**Exercise aim**
In the records below, find the line with "Tyr62→Lys beside target" and the line with "Interviewer: Do Ser106→Val"; return exactly those lines and every line between them.

╭──

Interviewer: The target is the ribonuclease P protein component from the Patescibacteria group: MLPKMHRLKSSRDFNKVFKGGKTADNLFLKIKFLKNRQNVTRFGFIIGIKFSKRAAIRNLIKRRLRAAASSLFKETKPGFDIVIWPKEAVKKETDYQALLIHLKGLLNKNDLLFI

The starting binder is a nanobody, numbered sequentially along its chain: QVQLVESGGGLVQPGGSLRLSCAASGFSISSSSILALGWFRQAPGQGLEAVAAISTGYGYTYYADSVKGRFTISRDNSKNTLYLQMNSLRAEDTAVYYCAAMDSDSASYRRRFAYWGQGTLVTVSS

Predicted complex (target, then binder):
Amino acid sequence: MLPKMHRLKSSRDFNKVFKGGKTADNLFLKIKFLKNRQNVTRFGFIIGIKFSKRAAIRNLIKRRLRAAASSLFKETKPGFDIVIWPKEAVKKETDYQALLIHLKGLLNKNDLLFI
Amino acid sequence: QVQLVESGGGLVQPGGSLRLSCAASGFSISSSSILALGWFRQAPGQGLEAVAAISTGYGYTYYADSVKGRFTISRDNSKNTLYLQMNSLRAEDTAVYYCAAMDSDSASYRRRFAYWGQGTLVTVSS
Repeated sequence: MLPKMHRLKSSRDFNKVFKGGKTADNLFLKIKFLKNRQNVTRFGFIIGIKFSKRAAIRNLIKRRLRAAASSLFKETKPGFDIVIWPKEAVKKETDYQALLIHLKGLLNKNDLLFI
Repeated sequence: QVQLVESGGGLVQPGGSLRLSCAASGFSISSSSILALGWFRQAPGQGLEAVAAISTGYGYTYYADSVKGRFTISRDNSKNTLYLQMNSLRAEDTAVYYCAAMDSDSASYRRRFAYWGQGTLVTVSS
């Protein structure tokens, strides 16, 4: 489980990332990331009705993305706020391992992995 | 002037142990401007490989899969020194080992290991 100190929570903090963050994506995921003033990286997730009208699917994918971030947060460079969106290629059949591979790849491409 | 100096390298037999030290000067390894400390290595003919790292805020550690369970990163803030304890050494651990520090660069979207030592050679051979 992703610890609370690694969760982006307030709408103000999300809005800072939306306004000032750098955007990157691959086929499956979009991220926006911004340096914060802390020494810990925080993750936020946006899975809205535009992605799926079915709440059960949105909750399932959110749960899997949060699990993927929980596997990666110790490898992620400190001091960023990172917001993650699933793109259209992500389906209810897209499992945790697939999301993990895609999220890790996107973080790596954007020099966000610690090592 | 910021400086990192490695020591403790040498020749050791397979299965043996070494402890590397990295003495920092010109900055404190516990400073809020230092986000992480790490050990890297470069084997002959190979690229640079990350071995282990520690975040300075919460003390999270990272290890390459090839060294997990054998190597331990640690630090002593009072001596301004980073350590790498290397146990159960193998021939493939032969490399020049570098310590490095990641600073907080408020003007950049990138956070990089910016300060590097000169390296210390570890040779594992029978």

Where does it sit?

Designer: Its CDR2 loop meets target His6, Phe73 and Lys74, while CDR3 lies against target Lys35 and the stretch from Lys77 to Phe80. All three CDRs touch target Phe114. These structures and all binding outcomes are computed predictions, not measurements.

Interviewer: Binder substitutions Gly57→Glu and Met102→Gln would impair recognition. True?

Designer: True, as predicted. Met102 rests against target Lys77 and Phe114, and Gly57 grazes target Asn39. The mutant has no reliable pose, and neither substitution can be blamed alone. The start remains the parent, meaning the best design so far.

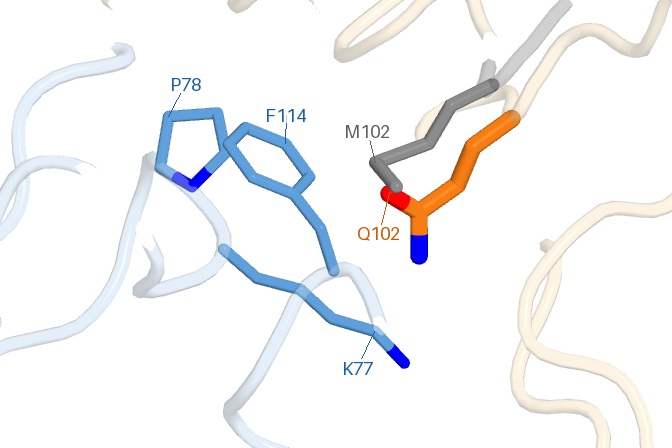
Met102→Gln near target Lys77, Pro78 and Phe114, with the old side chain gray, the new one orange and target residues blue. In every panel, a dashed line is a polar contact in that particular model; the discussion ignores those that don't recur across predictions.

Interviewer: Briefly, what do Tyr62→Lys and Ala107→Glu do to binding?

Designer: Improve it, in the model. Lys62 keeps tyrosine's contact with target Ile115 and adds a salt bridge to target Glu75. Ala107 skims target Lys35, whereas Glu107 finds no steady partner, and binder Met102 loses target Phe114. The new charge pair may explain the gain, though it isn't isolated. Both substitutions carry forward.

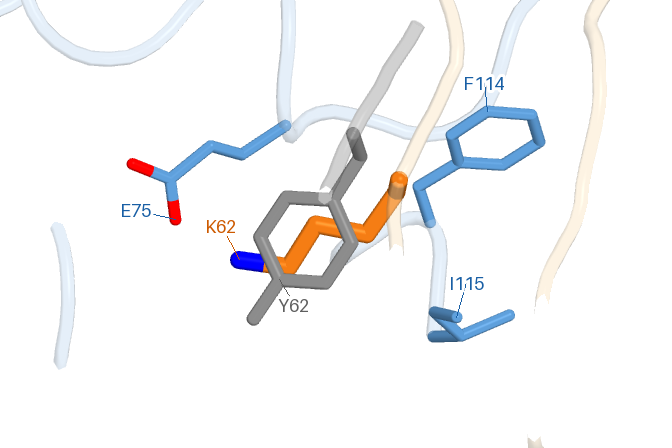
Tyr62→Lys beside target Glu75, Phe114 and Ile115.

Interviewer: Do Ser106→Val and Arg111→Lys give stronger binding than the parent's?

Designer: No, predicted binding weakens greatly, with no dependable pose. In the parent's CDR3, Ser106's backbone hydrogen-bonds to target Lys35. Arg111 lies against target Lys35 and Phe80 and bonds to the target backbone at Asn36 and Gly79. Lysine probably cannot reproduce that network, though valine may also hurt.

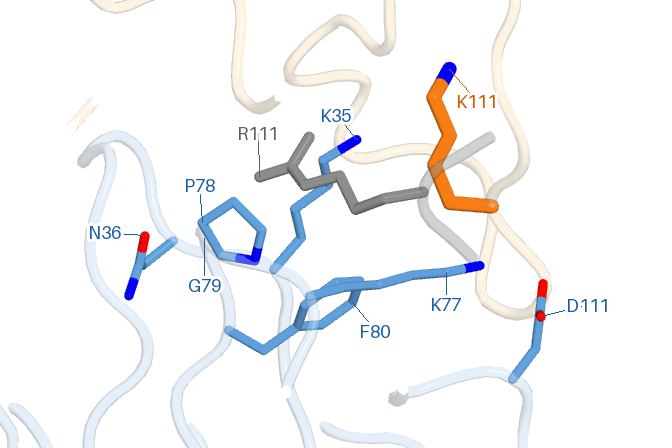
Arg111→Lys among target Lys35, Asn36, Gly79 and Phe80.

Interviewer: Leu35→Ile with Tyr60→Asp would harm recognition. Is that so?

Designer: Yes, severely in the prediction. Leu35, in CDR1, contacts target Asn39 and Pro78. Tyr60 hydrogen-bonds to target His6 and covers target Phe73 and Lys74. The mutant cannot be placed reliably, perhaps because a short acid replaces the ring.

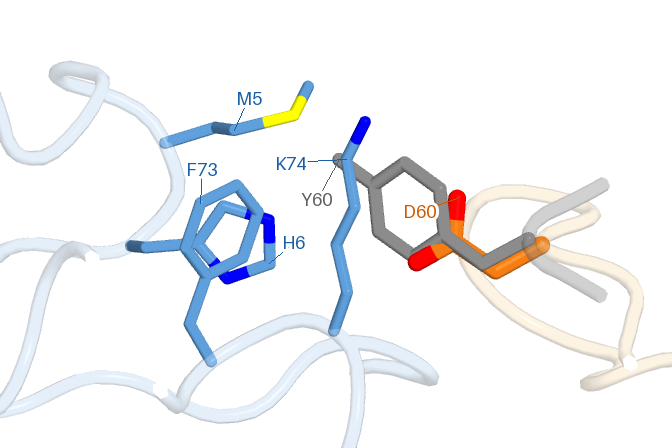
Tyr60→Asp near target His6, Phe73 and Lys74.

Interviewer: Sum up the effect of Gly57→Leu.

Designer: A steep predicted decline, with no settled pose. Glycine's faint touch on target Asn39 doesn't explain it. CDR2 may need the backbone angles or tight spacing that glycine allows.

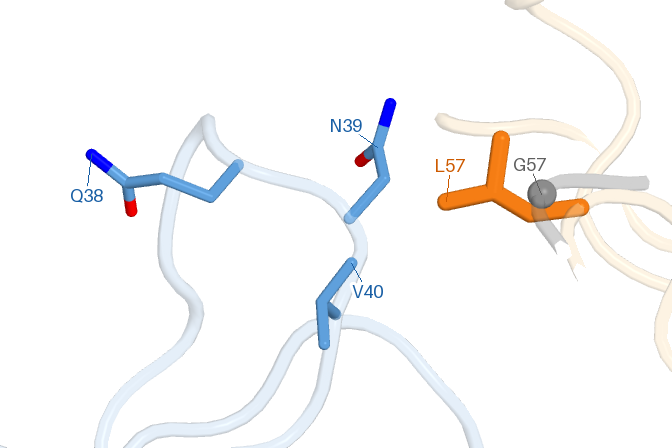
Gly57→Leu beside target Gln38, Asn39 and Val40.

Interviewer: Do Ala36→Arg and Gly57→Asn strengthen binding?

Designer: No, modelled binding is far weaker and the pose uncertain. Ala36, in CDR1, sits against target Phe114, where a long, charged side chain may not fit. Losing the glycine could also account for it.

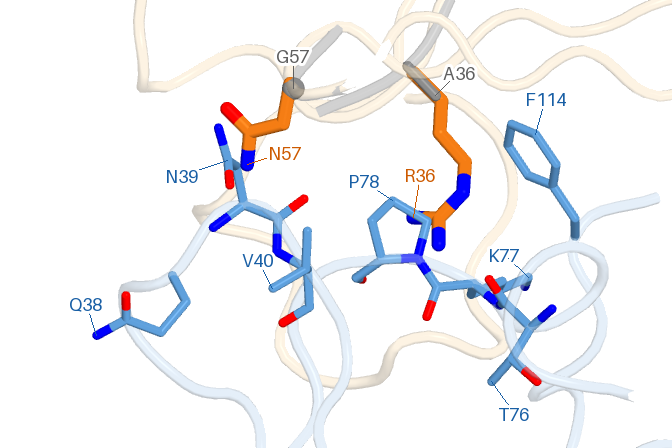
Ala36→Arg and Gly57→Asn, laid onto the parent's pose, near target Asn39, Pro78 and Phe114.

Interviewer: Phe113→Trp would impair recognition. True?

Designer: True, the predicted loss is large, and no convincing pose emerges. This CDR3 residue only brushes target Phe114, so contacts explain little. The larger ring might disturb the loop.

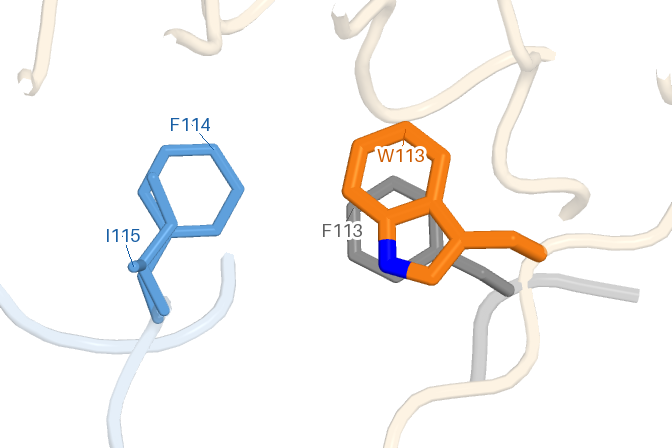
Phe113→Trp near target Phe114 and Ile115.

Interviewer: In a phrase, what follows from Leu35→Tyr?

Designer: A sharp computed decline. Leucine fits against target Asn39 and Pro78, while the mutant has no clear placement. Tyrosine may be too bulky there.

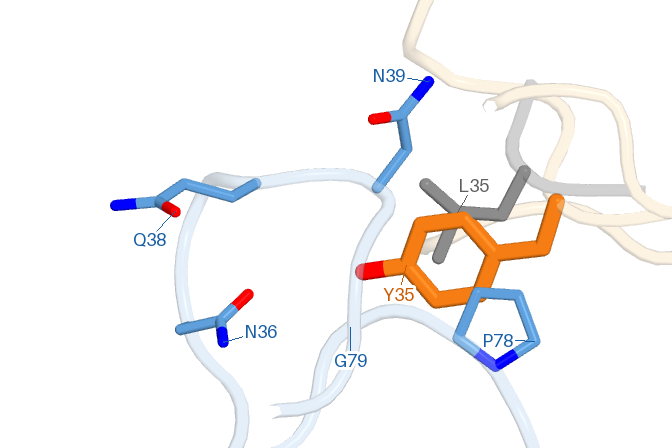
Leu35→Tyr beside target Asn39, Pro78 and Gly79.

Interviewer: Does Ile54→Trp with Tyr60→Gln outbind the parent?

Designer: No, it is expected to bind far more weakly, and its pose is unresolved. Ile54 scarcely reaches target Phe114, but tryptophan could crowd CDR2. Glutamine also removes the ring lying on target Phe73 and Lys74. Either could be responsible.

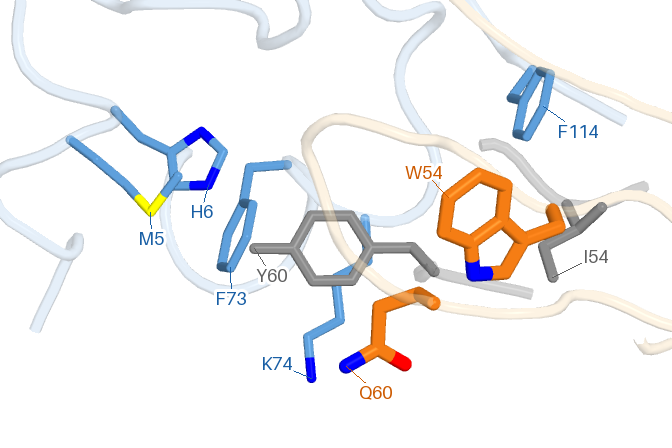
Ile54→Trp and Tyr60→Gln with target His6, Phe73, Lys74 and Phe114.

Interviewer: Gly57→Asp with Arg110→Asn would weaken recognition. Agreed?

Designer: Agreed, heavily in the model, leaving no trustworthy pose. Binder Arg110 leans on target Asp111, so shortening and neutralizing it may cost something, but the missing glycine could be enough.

╰──

**Output of the task**
Tyr62→Lys beside target Glu75, Phe114 and Ile115.

Interviewer: Do Ser106→Val and Arg111→Lys give stronger binding than the parent's?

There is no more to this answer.